--- START ---

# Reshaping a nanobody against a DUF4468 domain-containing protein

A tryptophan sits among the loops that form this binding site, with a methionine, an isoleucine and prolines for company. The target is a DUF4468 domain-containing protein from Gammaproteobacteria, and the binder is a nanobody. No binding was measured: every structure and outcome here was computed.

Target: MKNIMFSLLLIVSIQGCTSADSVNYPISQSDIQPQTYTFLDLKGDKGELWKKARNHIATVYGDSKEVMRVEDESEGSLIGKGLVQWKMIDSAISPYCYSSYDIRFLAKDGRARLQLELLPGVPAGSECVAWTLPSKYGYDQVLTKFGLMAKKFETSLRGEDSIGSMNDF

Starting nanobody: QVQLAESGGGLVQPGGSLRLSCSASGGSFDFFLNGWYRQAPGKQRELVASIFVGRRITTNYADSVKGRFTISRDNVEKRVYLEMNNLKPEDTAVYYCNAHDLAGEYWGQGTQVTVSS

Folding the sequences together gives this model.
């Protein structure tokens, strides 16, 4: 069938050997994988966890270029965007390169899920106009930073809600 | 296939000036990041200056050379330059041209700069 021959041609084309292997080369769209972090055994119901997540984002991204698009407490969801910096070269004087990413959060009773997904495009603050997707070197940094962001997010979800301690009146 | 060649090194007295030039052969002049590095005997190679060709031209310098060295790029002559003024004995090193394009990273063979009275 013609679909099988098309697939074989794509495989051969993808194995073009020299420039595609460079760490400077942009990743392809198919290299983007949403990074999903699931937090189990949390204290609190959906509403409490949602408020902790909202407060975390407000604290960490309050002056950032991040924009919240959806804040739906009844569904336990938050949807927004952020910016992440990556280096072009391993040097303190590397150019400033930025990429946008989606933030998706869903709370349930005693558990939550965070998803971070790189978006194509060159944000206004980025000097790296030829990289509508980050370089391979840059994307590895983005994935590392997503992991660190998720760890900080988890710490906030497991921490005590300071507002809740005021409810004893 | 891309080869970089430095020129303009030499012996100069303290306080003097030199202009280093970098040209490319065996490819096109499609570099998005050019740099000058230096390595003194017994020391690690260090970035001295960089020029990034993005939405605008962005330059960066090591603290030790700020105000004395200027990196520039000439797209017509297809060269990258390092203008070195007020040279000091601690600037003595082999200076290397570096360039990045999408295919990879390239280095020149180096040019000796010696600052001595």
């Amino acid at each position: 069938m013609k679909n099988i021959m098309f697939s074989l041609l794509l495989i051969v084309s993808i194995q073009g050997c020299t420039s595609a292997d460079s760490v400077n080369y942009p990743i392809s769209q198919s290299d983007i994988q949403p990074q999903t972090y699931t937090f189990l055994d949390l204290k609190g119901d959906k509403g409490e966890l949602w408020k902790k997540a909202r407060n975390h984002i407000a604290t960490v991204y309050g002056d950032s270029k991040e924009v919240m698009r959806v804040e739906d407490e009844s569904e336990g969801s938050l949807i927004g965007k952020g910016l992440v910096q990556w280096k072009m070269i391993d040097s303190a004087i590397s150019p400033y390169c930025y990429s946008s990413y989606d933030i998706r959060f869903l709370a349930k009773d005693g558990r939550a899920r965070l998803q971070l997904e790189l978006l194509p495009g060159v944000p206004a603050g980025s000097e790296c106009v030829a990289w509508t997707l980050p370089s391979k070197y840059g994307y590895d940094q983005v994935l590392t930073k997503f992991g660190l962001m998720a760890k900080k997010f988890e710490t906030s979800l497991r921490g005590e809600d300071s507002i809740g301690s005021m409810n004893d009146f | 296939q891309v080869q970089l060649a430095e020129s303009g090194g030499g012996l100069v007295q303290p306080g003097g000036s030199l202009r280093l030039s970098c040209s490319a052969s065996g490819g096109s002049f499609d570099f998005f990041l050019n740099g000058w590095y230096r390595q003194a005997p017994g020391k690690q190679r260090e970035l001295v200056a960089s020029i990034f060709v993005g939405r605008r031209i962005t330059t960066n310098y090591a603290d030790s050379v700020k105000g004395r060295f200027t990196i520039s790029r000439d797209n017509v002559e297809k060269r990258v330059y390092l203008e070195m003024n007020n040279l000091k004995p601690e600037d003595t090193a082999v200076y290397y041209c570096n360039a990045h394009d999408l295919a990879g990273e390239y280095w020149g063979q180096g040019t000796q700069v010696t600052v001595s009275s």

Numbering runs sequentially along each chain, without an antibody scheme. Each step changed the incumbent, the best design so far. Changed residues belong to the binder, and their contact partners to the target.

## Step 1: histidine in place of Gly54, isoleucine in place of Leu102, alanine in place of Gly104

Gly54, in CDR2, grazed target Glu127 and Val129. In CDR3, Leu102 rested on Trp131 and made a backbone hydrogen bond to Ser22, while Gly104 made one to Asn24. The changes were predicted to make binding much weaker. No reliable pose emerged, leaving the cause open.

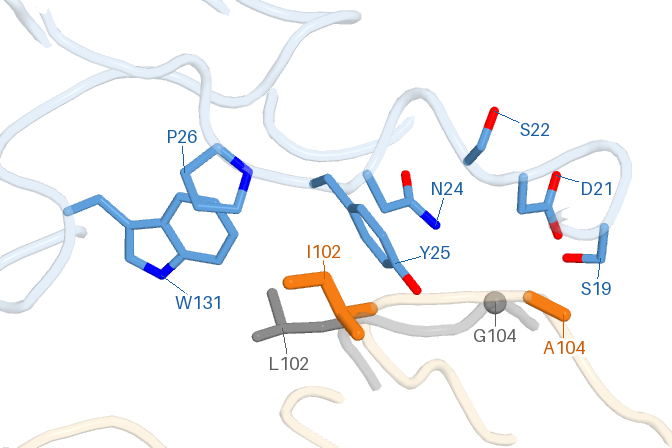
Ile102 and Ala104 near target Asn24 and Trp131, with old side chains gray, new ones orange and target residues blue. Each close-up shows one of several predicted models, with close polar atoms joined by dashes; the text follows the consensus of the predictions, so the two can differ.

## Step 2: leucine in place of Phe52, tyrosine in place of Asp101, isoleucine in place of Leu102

--- END ---

• [ACTIVITY]:
Please give all of the data again, exact and free of pictures.

• [OUTPUT OF THE TASK]:
# Reshaping a nanobody against a DUF4468 domain-containing protein

A tryptophan sits among the loops that form this binding site, with a methionine, an isoleucine and prolines for company. The target is a DUF4468 domain-containing protein from Gammaproteobacteria, and the binder is a nanobody. No binding was measured: every structure and outcome here was computed.

Target: MKNIMFSLLLIVSIQGCTSADSVNYPISQSDIQPQTYTFLDLKGDKGELWKKARNHIATVYGDSKEVMRVEDESEGSLIGKGLVQWKMIDSAISPYCYSSYDIRFLAKDGRARLQLELLPGVPAGSECVAWTLPSKYGYDQVLTKFGLMAKKFETSLRGEDSIGSMNDF

Starting nanobody: QVQLAESGGGLVQPGGSLRLSCSASGGSFDFFLNGWYRQAPGKQRELVASIFVGRRITTNYADSVKGRFTISRDNVEKRVYLEMNNLKPEDTAVYYCNAHDLAGEYWGQGTQVTVSS

Folding the sequences together gives this model.
């Protein structure tokens, strides 16, 4: 069938050997994988966890270029965007390169899920106009930073809600 | 296939000036990041200056050379330059041209700069 021959041609084309292997080369769209972090055994119901997540984002991204698009407490969801910096070269004087990413959060009773997904495009603050997707070197940094962001997010979800301690009146 | 060649090194007295030039052969002049590095005997190679060709031209310098060295790029002559003024004995090193394009990273063979009275 013609679909099988098309697939074989794509495989051969993808194995073009020299420039595609460079760490400077942009990743392809198919290299983007949403990074999903699931937090189990949390204290609190959906509403409490949602408020902790909202407060975390407000604290960490309050002056950032991040924009919240959806804040739906009844569904336990938050949807927004952020910016992440990556280096072009391993040097303190590397150019400033930025990429946008989606933030998706869903709370349930005693558990939550965070998803971070790189978006194509060159944000206004980025000097790296030829990289509508980050370089391979840059994307590895983005994935590392997503992991660190998720760890900080988890710490906030497991921490005590300071507002809740005021409810004893 | 891309080869970089430095020129303009030499012996100069303290306080003097030199202009280093970098040209490319065996490819096109499609570099998005050019740099000058230096390595003194017994020391690690260090970035001295960089020029990034993005939405605008962005330059960066090591603290030790700020105000004395200027990196520039000439797209017509297809060269990258390092203008070195007020040279000091601690600037003595082999200076290397570096360039990045999408295919990879390239280095020149180096040019000796010696600052001595």
């Amino acid at each position: 069938m013609k679909n099988i021959m098309f697939s074989l041609l794509l495989i051969v084309s993808i194995q073009g050997c020299t420039s595609a292997d460079s760490v400077n080369y942009p990743i392809s769209q198919s290299d983007i994988q949403p990074q999903t972090y699931t937090f189990l055994d949390l204290k609190g119901d959906k509403g409490e966890l949602w408020k902790k997540a909202r407060n975390h984002i407000a604290t960490v991204y309050g002056d950032s270029k991040e924009v919240m698009r959806v804040e739906d407490e009844s569904e336990g969801s938050l949807i927004g965007k952020g910016l992440v910096q990556w280096k072009m070269i391993d040097s303190a004087i590397s150019p400033y390169c930025y990429s946008s990413y989606d933030i998706r959060f869903l709370a349930k009773d005693g558990r939550a899920r965070l998803q971070l997904e790189l978006l194509p495009g060159v944000p206004a603050g980025s000097e790296c106009v030829a990289w509508t997707l980050p370089s391979k070197y840059g994307y590895d940094q983005v994935l590392t930073k997503f992991g660190l962001m998720a760890k900080k997010f988890e710490t906030s979800l497991r921490g005590e809600d300071s507002i809740g301690s005021m409810n004893d009146f | 296939q891309v080869q970089l060649a430095e020129s303009g090194g030499g012996l100069v007295q303290p306080g003097g000036s030199l202009r280093l030039s970098c040209s490319a052969s065996g490819g096109s002049f499609d570099f998005f990041l050019n740099g000058w590095y230096r390595q003194a005997p017994g020391k690690q190679r260090e970035l001295v200056a960089s020029i990034f060709v993005g939405r605008r031209i962005t330059t960066n310098y090591a603290d030790s050379v700020k105000g004395r060295f200027t990196i520039s790029r000439d797209n017509v002559e297809k060269r990258v330059y390092l203008e070195m003024n007020n040279l000091k004995p601690e600037d003595t090193a082999v200076y290397y041209c570096n360039a990045h394009d999408l295919a990879g990273e390239y280095w020149g063979q180096g040019t000796q700069v010696t600052v001595s009275s």

Numbering runs sequentially along each chain, without an antibody scheme. Each step changed the incumbent, the best design so far. Changed residues belong to the binder, and their contact partners to the target.

## Step 1: histidine in place of Gly54, isoleucine in place of Leu102, alanine in place of Gly104

Gly54, in CDR2, grazed target Glu127 and Val129. In CDR3, Leu102 rested on Trp131 and made a backbone hydrogen bond to Ser22, while Gly104 made one to Asn24. The changes were predicted to make binding much weaker. No reliable pose emerged, leaving the cause open.

Ile102 and Ala104 near target Asn24 and Trp131, with old side chains gray, new ones orange and target residues blue. Each close-up shows one of several predicted models, with close polar atoms joined by dashes; the text follows the consensus of the predictions, so the two can differ.

## Step 2: leucine in place of Phe52, tyrosine in place of Asp101, isoleucine in place of Leu102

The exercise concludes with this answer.